The magic of this bento lies in the contrast between the juicy, marinated chicken and its ultra-crispy coating, a texture duo that’s irresistibly satisfying.
Tip: For an extra crunch, let the coated chicken sit for 5 minutes before frying to allow the starch to adhere better.
Vegetable Tempura Bento Box
Dive into the crispy, light world of Japanese cuisine with this Vegetable Tempura Bento Box, a perfect blend of crunch and freshness that’s surprisingly simple to whip up at home.
Ingredients
- 1 cup all-purpose flour
- 1 egg
- 1 cup ice-cold water
- 1/2 teaspoon salt
- 1/2 teaspoon sugar
- 1 cup assorted vegetables (such as sweet potato, bell pepper, and broccoli), sliced thin
- Vegetable oil, for frying
- 1/2 cup cooked rice
- 1 tablespoon soy sauce
- 1 teaspoon grated ginger
Instructions
- In a large bowl, whisk together 1 cup all-purpose flour, 1 egg, 1 cup ice-cold water, 1/2 teaspoon salt, and 1/2 teaspoon sugar until just combined; the batter should be lumpy.

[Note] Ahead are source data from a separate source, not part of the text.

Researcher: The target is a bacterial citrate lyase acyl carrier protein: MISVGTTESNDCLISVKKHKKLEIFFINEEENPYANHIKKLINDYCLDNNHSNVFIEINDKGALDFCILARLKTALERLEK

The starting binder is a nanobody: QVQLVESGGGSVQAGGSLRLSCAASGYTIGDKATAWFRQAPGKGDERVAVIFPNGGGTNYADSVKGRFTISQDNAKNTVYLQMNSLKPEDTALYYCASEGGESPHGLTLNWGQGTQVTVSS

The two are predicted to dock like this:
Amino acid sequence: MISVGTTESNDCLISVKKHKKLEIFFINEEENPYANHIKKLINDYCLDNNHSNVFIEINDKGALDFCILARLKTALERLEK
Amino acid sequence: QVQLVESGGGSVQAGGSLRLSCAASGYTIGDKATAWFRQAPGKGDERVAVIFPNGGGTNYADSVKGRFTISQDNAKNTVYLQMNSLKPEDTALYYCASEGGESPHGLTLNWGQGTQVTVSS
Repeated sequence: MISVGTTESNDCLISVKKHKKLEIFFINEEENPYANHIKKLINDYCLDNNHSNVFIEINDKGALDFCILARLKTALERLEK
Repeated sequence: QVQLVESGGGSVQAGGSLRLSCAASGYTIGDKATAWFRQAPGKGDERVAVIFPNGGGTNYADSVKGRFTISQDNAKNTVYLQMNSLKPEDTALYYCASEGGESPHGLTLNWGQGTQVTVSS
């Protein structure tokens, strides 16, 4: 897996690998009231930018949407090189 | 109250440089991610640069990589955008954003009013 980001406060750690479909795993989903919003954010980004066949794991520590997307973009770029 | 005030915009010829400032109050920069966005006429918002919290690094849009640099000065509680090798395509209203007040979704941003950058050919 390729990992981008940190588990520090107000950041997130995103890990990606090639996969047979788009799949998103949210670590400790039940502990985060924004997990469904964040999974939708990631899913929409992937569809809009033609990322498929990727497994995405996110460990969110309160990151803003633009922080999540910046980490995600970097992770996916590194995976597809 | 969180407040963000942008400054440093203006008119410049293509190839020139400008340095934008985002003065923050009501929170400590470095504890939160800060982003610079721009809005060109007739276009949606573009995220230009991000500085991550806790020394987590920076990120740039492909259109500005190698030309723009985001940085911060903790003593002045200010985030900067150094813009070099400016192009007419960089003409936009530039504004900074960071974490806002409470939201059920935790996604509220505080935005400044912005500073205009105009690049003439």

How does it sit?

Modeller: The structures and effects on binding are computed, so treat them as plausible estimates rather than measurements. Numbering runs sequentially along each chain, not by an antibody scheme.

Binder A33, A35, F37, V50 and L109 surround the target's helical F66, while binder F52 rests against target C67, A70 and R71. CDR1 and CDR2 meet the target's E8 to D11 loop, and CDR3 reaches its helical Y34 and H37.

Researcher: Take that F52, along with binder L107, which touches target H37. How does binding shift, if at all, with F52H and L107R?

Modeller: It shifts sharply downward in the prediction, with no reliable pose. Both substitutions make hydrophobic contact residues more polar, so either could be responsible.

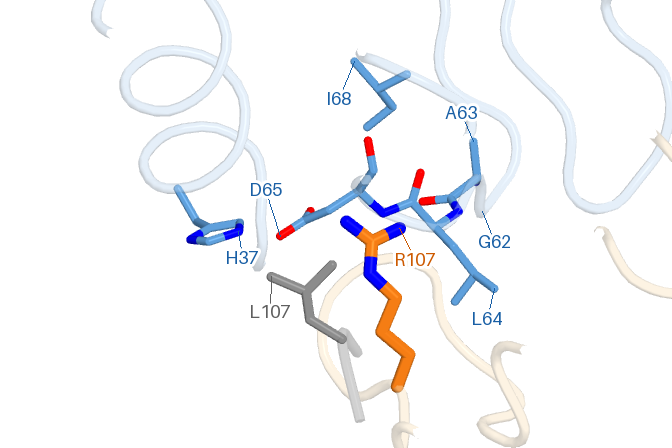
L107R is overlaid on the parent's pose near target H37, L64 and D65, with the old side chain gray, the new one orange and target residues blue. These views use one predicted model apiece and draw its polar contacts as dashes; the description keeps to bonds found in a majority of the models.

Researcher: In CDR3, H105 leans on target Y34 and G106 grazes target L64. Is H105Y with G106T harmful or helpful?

- Heat vegetable oil in a deep fryer or large pot to 350°F.
- Dip assorted vegetables into the batter, letting excess drip off, then fry in batches until golden and crispy, about 2-3 minutes per side. Drain on paper towels.
- Serve the tempura over 1/2 cup cooked rice, drizzled with 1 tablespoon soy sauce and sprinkled with 1 teaspoon grated ginger.
The magic of this dish lies in the contrast between the hot, crispy tempura and the cool, subtle rice, creating a harmony of textures and temperatures that’s utterly satisfying.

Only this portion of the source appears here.